Collected data entries
_ _ _ _ _
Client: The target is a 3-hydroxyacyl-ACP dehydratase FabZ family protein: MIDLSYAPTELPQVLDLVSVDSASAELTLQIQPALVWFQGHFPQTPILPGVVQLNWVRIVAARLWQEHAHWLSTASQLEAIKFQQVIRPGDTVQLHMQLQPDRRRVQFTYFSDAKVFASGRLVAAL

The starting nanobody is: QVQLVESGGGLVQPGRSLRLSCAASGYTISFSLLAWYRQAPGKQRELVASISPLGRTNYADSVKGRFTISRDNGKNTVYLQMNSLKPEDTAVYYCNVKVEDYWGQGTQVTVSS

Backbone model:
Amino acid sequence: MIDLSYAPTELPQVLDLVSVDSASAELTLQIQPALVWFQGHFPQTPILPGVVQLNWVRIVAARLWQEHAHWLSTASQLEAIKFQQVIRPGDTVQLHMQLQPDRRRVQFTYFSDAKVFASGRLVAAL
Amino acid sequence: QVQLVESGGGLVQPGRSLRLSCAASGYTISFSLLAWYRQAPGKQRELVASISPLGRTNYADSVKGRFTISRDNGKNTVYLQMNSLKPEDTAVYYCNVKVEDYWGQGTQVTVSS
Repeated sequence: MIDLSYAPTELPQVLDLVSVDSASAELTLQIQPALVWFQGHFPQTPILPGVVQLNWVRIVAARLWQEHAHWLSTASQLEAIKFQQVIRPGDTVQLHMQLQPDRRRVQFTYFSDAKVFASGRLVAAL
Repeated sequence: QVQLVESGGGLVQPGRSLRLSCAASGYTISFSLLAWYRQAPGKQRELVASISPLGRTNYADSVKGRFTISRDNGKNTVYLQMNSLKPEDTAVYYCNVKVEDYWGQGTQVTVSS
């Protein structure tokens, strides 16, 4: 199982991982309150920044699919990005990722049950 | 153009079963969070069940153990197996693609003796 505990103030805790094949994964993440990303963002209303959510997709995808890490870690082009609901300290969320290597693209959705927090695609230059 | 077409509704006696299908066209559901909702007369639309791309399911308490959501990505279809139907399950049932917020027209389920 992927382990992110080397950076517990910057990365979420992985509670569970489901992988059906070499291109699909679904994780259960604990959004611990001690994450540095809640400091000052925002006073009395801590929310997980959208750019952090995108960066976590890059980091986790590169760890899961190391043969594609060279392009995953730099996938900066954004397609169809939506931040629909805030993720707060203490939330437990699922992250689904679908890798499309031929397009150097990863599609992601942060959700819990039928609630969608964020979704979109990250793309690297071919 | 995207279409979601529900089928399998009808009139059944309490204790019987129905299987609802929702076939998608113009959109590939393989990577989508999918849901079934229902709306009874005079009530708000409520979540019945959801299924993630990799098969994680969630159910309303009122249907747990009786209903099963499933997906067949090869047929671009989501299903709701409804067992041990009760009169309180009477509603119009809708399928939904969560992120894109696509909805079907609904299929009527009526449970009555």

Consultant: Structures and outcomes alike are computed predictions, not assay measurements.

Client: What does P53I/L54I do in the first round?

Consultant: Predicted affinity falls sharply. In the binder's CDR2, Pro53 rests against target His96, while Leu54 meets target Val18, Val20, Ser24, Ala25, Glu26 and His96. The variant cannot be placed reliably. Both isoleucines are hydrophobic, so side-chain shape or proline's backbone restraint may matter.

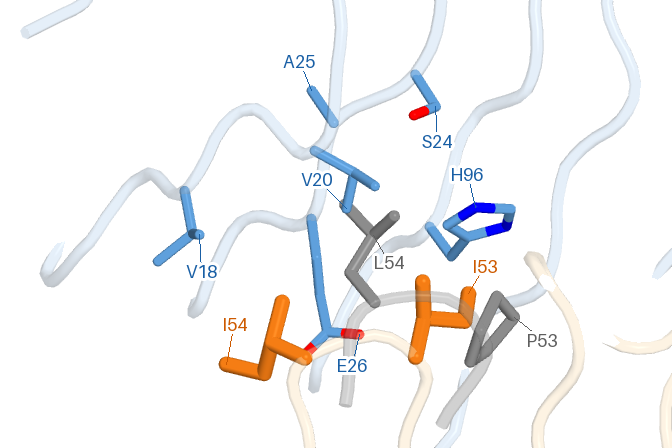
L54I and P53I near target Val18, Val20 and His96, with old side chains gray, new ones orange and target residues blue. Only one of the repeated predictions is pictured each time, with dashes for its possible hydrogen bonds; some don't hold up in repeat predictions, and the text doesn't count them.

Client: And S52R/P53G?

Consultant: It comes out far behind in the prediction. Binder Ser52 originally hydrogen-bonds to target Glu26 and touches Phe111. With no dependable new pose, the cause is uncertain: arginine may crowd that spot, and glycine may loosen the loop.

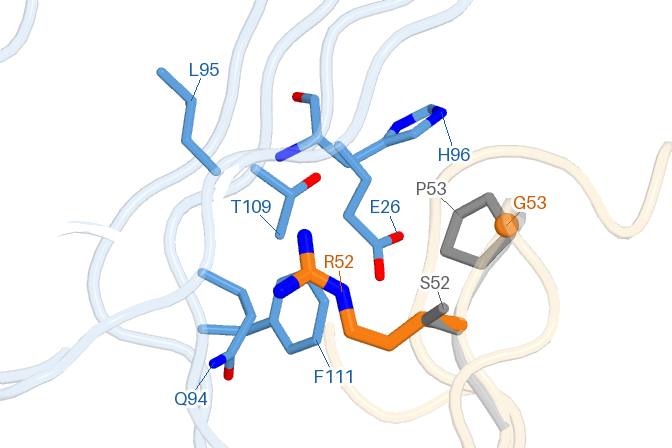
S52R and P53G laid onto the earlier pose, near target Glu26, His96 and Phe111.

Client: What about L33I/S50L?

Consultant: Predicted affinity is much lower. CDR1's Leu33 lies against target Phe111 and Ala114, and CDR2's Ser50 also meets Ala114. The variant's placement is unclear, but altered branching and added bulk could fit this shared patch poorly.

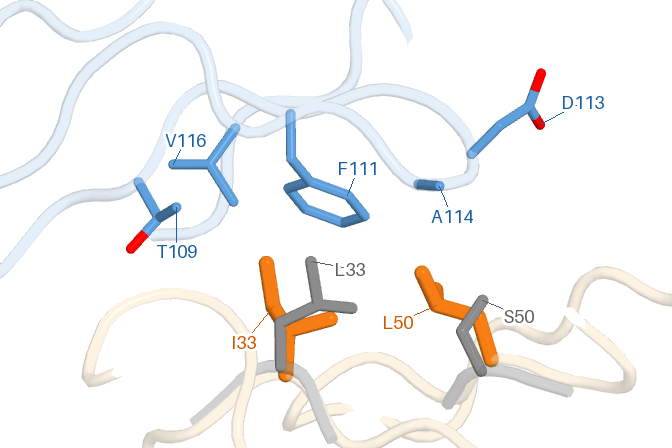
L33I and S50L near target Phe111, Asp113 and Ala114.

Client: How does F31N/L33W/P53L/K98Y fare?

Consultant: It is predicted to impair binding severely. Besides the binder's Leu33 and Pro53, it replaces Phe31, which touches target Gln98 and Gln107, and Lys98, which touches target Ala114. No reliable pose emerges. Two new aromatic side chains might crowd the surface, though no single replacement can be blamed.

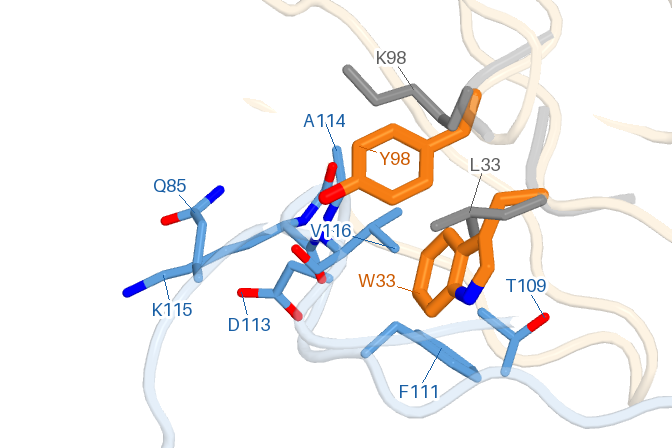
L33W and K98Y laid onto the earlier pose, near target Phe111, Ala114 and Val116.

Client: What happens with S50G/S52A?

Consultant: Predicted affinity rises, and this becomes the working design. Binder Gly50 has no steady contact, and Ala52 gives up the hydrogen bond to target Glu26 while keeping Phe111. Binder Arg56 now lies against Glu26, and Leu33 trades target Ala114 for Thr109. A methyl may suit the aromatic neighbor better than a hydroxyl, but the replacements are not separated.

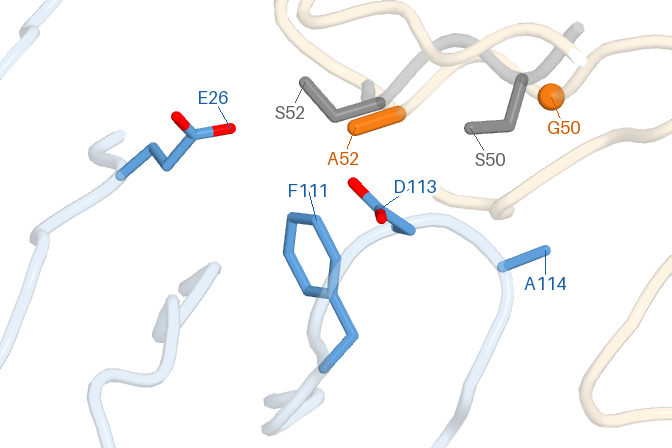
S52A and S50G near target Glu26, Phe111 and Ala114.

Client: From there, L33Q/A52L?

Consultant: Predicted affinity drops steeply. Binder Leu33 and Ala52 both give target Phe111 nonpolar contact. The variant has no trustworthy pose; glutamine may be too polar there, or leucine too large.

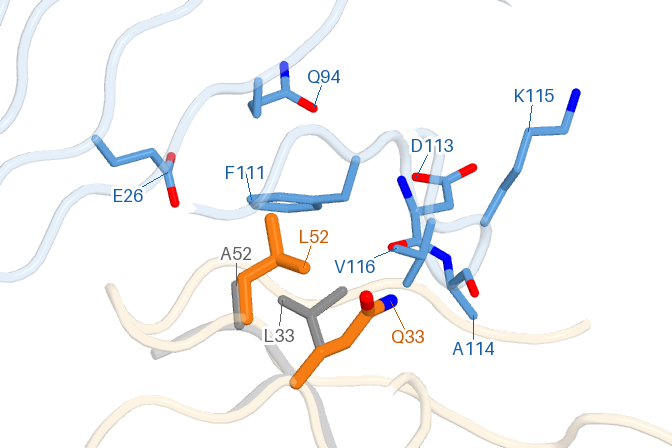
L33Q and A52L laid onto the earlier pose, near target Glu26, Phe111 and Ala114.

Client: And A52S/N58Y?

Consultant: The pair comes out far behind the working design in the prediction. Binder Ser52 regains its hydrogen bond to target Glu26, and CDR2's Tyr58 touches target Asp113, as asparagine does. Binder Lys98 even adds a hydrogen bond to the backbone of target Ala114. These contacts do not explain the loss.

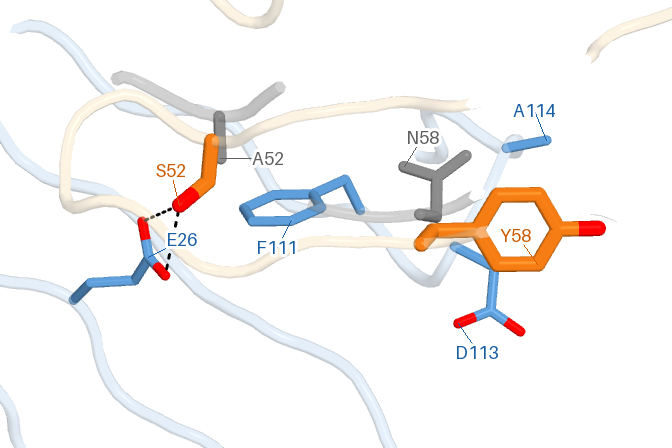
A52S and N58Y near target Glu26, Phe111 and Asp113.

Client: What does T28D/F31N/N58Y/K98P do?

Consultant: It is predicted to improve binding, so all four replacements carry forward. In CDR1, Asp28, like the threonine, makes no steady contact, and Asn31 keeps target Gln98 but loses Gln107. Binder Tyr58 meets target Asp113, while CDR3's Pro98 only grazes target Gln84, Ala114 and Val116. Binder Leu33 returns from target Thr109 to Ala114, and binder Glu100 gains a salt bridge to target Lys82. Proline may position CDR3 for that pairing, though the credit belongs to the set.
_ _ _ _ _
Exercise objective
Your answer should be the exact lines above from the one with "Consultant: Structures and" through the one with "Client: What does P53I/L54I", both included, and nothing besides.

Completed exercise
Consultant: Structures and outcomes alike are computed predictions, not assay measurements.

Client: What does P53I/L54I do in the first round?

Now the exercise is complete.